Material for this task:
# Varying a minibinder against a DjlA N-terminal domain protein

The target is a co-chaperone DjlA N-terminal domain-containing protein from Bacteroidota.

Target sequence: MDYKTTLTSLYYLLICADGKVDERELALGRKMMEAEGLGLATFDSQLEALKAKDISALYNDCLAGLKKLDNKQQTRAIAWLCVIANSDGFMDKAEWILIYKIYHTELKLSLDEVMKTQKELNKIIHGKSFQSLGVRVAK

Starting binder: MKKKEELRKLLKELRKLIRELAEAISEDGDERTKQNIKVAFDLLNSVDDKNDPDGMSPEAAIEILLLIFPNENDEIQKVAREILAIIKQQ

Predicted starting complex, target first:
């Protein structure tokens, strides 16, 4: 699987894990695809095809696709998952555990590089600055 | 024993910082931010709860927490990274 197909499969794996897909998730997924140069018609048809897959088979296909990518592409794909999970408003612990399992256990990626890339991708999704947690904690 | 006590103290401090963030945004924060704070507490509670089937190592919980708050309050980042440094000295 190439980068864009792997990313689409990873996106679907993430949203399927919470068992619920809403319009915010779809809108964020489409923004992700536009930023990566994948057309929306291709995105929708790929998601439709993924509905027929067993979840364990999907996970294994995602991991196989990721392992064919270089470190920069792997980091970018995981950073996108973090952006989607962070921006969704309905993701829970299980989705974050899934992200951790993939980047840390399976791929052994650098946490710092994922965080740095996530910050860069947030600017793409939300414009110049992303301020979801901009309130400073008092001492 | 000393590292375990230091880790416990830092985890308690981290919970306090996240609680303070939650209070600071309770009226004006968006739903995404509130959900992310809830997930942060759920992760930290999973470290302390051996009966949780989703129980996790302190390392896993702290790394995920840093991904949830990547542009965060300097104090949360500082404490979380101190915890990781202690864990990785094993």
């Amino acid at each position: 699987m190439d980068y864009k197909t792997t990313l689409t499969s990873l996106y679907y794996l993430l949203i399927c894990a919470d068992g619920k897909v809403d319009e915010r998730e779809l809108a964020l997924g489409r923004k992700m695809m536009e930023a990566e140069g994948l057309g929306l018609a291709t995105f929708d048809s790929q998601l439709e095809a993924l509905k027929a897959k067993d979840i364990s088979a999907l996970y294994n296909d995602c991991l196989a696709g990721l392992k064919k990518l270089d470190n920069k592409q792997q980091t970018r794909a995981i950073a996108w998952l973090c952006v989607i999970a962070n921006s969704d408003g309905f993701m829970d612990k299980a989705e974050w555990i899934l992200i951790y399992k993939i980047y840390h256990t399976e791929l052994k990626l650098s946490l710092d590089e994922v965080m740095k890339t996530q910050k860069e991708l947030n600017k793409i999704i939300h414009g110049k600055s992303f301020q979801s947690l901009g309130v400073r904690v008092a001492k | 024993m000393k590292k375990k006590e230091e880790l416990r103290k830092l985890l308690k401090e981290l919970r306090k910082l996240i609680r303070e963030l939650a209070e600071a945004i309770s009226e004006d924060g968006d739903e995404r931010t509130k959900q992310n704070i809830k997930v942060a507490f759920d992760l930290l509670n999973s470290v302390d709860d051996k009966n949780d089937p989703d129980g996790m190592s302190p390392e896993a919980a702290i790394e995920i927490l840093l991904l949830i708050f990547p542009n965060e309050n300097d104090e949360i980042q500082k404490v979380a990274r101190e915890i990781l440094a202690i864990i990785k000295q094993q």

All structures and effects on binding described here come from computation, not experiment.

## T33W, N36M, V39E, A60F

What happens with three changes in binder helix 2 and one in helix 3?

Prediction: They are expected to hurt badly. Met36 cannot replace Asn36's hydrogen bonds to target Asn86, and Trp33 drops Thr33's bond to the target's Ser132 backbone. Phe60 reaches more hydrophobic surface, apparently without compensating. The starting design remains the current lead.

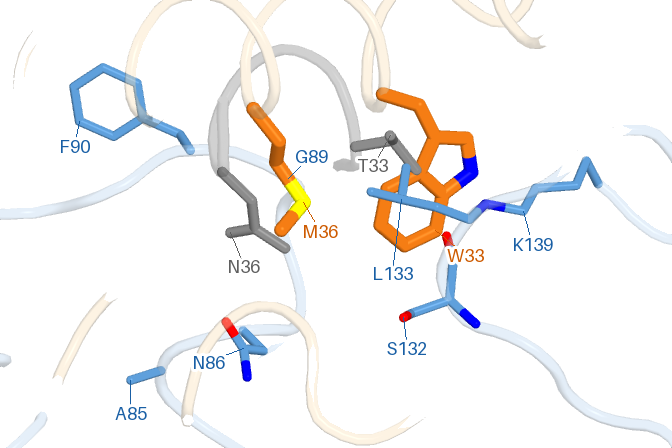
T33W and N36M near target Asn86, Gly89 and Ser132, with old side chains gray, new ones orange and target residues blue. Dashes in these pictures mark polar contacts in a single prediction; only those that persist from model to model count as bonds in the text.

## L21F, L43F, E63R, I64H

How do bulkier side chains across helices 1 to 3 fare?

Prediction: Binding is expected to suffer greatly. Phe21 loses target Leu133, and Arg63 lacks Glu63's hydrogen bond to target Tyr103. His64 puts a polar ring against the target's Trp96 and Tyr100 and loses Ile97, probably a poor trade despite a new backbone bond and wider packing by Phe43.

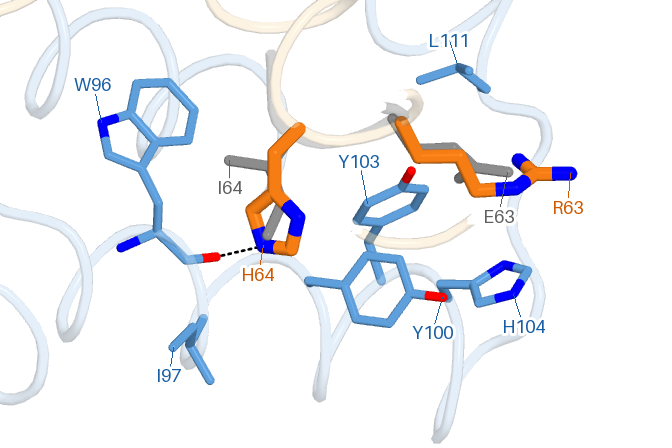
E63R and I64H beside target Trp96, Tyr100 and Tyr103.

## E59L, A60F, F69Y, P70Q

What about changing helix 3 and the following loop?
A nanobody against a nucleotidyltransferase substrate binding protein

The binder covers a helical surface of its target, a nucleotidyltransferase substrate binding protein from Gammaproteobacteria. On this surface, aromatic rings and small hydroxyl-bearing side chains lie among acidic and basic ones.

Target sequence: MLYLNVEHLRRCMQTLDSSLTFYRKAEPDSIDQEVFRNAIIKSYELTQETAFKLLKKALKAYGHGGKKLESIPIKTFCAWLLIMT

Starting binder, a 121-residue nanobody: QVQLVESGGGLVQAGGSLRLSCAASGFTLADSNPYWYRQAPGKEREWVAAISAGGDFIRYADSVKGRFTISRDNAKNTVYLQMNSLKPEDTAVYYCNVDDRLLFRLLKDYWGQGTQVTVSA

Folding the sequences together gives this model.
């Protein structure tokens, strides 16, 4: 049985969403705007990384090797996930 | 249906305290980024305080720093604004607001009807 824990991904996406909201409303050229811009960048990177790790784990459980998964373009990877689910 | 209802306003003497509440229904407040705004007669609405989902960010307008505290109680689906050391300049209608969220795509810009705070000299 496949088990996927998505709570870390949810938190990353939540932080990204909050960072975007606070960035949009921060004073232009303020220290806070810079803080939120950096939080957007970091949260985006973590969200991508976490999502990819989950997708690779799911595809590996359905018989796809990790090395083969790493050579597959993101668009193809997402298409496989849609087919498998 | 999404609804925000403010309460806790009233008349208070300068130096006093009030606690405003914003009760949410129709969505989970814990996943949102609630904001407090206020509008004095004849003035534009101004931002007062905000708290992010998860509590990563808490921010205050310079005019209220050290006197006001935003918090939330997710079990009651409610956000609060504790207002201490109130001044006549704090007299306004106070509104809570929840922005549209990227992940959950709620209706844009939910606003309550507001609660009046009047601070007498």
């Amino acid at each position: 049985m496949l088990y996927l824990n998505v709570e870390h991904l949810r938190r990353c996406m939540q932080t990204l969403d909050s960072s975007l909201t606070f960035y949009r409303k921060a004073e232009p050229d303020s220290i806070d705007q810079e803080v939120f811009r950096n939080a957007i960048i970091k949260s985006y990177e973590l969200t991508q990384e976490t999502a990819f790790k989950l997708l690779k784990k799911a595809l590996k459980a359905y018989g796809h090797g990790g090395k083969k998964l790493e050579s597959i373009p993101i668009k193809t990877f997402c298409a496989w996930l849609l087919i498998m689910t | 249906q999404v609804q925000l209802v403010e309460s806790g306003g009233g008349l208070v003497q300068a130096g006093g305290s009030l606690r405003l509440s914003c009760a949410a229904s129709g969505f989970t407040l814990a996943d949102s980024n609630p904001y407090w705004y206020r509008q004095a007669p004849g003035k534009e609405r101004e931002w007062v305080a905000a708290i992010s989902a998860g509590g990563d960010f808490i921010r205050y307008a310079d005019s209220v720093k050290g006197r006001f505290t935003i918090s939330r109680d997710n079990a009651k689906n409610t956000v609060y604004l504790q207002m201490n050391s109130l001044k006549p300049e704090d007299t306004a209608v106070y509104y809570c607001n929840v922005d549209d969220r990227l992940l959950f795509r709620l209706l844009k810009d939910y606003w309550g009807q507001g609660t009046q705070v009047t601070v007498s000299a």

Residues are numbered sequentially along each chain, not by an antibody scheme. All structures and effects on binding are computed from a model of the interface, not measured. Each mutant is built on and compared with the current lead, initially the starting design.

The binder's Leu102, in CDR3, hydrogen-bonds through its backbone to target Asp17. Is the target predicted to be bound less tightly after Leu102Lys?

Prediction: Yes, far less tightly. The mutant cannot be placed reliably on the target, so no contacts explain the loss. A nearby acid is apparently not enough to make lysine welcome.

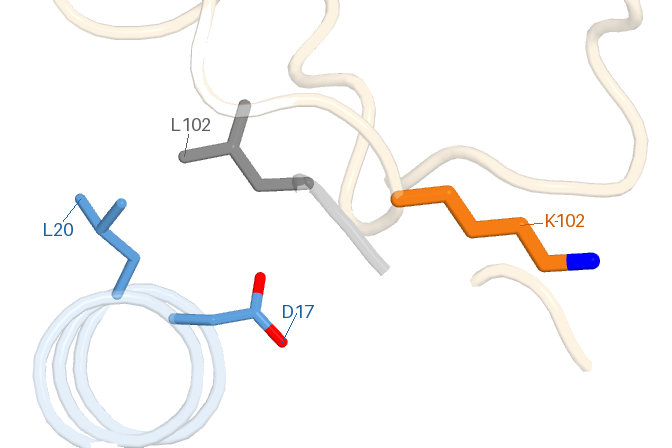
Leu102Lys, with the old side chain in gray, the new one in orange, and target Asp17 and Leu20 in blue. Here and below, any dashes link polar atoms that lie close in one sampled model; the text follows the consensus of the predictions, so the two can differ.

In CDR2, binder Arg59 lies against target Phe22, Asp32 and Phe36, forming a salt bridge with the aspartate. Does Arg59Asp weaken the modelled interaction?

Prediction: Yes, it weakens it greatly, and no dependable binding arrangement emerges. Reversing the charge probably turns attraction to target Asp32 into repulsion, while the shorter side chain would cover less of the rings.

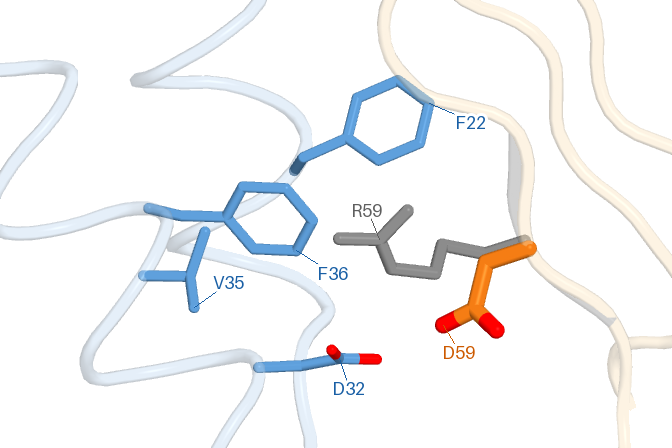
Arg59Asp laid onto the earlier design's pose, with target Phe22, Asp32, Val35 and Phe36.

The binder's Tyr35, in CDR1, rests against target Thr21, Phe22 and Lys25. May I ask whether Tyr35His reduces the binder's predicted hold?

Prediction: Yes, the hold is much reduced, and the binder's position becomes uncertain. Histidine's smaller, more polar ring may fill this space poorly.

Exercise objective:
Up to and including the line with "Predicted starting complex, target", output every line of the records above exactly, starting from the first; output nothing else.

Task output:
# Varying a minibinder against a DjlA N-terminal domain protein

The target is a co-chaperone DjlA N-terminal domain-containing protein from Bacteroidota.

Target sequence: MDYKTTLTSLYYLLICADGKVDERELALGRKMMEAEGLGLATFDSQLEALKAKDISALYNDCLAGLKKLDNKQQTRAIAWLCVIANSDGFMDKAEWILIYKIYHTELKLSLDEVMKTQKELNKIIHGKSFQSLGVRVAK

Starting binder: MKKKEELRKLLKELRKLIRELAEAISEDGDERTKQNIKVAFDLLNSVDDKNDPDGMSPEAAIEILLLIFPNENDEIQKVAREILAIIKQQ

Predicted starting complex, target first:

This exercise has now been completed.